Records from a data collection
--------------------

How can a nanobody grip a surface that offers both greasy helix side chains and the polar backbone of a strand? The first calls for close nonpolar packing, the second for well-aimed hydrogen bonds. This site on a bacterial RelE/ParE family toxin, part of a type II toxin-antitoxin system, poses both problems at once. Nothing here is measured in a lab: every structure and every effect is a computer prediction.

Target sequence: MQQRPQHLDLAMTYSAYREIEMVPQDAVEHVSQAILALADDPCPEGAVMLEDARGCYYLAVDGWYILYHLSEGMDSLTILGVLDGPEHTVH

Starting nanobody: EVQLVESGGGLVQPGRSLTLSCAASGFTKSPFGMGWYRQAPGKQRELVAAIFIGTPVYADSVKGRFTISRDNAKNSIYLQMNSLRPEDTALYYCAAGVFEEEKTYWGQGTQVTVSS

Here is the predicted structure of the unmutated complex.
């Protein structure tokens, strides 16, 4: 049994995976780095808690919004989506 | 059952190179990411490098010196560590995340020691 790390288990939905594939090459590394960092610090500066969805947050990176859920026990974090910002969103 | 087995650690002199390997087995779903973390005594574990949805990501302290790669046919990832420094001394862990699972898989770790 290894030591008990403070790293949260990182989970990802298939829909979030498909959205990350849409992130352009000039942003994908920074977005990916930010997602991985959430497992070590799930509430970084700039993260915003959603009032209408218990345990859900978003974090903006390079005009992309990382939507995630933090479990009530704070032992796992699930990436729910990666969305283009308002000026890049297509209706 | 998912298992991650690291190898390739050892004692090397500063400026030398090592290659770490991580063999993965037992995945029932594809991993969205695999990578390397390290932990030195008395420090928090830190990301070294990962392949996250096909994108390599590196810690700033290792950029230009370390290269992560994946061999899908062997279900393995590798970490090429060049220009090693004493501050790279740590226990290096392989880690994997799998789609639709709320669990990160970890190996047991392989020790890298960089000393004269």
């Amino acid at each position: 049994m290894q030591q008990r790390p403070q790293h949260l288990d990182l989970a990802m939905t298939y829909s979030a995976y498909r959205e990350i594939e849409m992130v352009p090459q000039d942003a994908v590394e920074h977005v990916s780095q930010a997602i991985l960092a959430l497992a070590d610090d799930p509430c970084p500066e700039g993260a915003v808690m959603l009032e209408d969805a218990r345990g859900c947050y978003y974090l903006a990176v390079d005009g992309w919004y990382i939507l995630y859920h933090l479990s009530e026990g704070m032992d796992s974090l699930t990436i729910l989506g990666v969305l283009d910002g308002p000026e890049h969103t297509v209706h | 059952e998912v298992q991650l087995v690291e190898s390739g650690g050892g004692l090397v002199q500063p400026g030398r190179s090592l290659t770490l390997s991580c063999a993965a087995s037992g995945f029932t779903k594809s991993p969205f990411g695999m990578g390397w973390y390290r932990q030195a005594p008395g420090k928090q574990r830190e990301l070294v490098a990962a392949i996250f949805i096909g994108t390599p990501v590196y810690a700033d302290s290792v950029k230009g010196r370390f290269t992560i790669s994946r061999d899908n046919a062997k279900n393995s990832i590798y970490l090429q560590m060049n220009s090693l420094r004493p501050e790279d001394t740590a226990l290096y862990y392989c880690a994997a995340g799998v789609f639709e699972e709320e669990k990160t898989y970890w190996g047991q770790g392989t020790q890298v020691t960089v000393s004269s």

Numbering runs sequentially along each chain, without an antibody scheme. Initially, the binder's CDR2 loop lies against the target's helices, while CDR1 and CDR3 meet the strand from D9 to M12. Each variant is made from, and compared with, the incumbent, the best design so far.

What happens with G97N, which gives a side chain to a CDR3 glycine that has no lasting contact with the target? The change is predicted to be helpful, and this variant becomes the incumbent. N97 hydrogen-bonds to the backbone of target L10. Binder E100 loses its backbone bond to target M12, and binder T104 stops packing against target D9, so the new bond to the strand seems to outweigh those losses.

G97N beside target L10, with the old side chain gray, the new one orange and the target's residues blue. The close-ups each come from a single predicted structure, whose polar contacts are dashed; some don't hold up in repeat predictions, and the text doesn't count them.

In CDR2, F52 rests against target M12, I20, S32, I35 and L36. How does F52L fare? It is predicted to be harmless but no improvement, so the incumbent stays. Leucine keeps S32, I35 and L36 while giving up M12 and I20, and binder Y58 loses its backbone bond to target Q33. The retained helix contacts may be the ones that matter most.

--------------------

Each line of the records, from the opening one through the line holding "structure tokens, strides", should be restated word for word, with nothing else in the answer.

■ EXERCISE RESPONSE
How can a nanobody grip a surface that offers both greasy helix side chains and the polar backbone of a strand? The first calls for close nonpolar packing, the second for well-aimed hydrogen bonds. This site on a bacterial RelE/ParE family toxin, part of a type II toxin-antitoxin system, poses both problems at once. Nothing here is measured in a lab: every structure and every effect is a computer prediction.

Target sequence: MQQRPQHLDLAMTYSAYREIEMVPQDAVEHVSQAILALADDPCPEGAVMLEDARGCYYLAVDGWYILYHLSEGMDSLTILGVLDGPEHTVH

Starting nanobody: EVQLVESGGGLVQPGRSLTLSCAASGFTKSPFGMGWYRQAPGKQRELVAAIFIGTPVYADSVKGRFTISRDNAKNSIYLQMNSLRPEDTALYYCAAGVFEEEKTYWGQGTQVTVSS

Here is the predicted structure of the unmutated complex.
């Protein structure tokens, strides 16, 4: 049994995976780095808690919004989506 | 059952190179990411490098010196560590995340020691 790390288990939905594939090459590394960092610090500066969805947050990176859920026990974090910002969103 | 087995650690002199390997087995779903973390005594574990949805990501302290790669046919990832420094001394862990699972898989770790 290894030591008990403070790293949260990182989970990802298939829909979030498909959205990350849409992130352009000039942003994908920074977005990916930010997602991985959430497992070590799930509430970084700039993260915003959603009032209408218990345990859900978003974090903006390079005009992309990382939507995630933090479990009530704070032992796992699930990436729910990666969305283009308002000026890049297509209706 | 998912298992991650690291190898390739050892004692090397500063400026030398090592290659770490991580063999993965037992995945029932594809991993969205695999990578390397390290932990030195008395420090928090830190990301070294990962392949996250096909994108390599590196810690700033290792950029230009370390290269992560994946061999899908062997279900393995590798970490090429060049220009090693004493501050790279740590226990290096392989880690994997799998789609639709709320669990990160970890190996047991392989020790890298960089000393004269």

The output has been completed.